Fathers' perpetration of intimate partner violence and parenting during early childhood: Results from the Fragile Families and Child Wellbeing Study

Publication Year


Journal Article

Experiences of intimate partner violence (IPV) victimization negatively impact maternal parenting. However, little is known about the association between fathers' perpetration of IPV and paternal parenting.

To examine associations between fathers' IPV perpetration against the child's mother and fathers' stimulation and spanking practices with their young child.

Participants and Setting
We used two waves of data from the Fragile Families and Child Wellbeing Study in the United States. The analytic sample comprised of 2,257 biological fathers who had been in a romantic relationship with the child's mother. Methods Fathers' IPV perpetration at year 1 and 3 was measured based on maternal report. Fathers were categorized into: never perpetrators (no IPV at either year), persisters (IPV at both years), desisters (IPV at year 1 only), and emergers (IPV at year 3 only). Fathers' parenting at year 3 was measured based on self-reported stimulation (e.g., reading books, playing games, telling stories) and spanking.

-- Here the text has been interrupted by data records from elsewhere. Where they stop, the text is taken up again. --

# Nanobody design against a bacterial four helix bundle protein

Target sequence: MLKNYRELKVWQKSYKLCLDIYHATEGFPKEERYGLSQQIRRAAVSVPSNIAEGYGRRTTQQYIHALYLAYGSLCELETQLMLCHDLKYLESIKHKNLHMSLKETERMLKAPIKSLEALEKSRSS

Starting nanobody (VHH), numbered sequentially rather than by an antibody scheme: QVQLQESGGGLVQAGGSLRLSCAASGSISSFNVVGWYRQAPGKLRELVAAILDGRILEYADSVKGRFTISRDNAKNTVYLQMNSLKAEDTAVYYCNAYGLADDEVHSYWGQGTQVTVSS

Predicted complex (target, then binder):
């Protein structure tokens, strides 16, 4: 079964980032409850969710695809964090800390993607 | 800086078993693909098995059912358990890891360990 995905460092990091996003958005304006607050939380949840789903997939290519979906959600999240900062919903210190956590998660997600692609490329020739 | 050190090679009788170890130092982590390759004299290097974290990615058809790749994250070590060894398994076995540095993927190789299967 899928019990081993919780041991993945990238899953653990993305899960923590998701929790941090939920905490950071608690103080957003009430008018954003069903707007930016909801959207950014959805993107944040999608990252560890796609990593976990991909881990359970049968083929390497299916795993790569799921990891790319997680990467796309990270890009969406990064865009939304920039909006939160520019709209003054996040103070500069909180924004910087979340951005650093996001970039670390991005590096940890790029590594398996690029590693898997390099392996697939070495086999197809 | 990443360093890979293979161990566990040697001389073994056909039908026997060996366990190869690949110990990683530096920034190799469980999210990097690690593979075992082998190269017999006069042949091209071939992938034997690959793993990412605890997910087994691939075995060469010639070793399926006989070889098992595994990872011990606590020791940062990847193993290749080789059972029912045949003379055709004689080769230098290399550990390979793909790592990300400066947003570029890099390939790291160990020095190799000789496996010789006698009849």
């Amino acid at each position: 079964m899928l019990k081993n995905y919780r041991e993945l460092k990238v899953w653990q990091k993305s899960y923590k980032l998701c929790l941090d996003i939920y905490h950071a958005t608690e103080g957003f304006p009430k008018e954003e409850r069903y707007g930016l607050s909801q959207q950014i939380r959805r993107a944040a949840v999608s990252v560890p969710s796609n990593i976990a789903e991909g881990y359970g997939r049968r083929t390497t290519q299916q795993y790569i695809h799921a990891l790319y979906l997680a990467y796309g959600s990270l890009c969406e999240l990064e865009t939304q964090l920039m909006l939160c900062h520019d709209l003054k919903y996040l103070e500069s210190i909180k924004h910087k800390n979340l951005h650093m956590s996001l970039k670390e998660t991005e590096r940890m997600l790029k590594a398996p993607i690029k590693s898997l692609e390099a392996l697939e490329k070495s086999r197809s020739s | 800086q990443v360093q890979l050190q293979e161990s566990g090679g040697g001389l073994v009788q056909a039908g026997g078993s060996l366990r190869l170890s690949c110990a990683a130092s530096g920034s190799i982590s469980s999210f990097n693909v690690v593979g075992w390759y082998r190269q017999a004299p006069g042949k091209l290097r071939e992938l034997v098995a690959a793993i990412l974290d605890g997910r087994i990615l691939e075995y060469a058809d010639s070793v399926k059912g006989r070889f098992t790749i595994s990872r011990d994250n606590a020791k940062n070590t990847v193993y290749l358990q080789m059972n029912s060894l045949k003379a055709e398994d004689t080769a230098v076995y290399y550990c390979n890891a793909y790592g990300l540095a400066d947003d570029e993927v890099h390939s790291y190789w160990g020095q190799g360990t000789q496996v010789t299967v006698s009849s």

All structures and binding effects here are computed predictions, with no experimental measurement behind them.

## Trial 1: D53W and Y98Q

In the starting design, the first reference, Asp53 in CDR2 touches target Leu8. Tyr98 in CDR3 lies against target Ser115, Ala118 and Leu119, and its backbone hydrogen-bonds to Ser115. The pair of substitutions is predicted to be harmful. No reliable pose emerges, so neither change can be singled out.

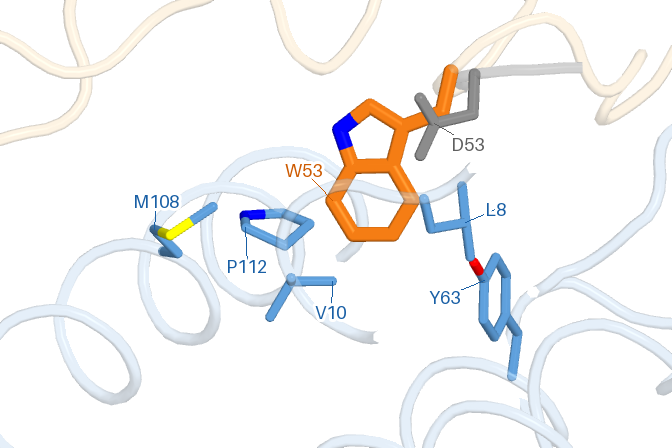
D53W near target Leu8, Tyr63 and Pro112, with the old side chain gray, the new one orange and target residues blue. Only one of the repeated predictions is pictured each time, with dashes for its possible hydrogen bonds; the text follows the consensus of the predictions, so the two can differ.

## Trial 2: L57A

Approximately one-third of fathers never perpetrated IPV, 35.8% were persisters, 14.4% were desisters, and 16.9% were emergers. For stimulation, persisters (β=-0.16, 95% CI: -0.25, -0.06) and emergers (β=-0.25, 95% CI: -0.36, -0.14), but not desisters (β=-0.02, 95% CI: -0.14, 0.11), were less engaged in stimulation than fathers who never perpetrated IPV. However, for spanking, there were no differences in the associations by father IPV profiles.

Findings suggest that fathers' perpetration of IPV is related to their stimulation practices. Partner-abusive men and their children may benefit from parenting programs that promote engagement in stimulation and improve the quality of parent-child relationships.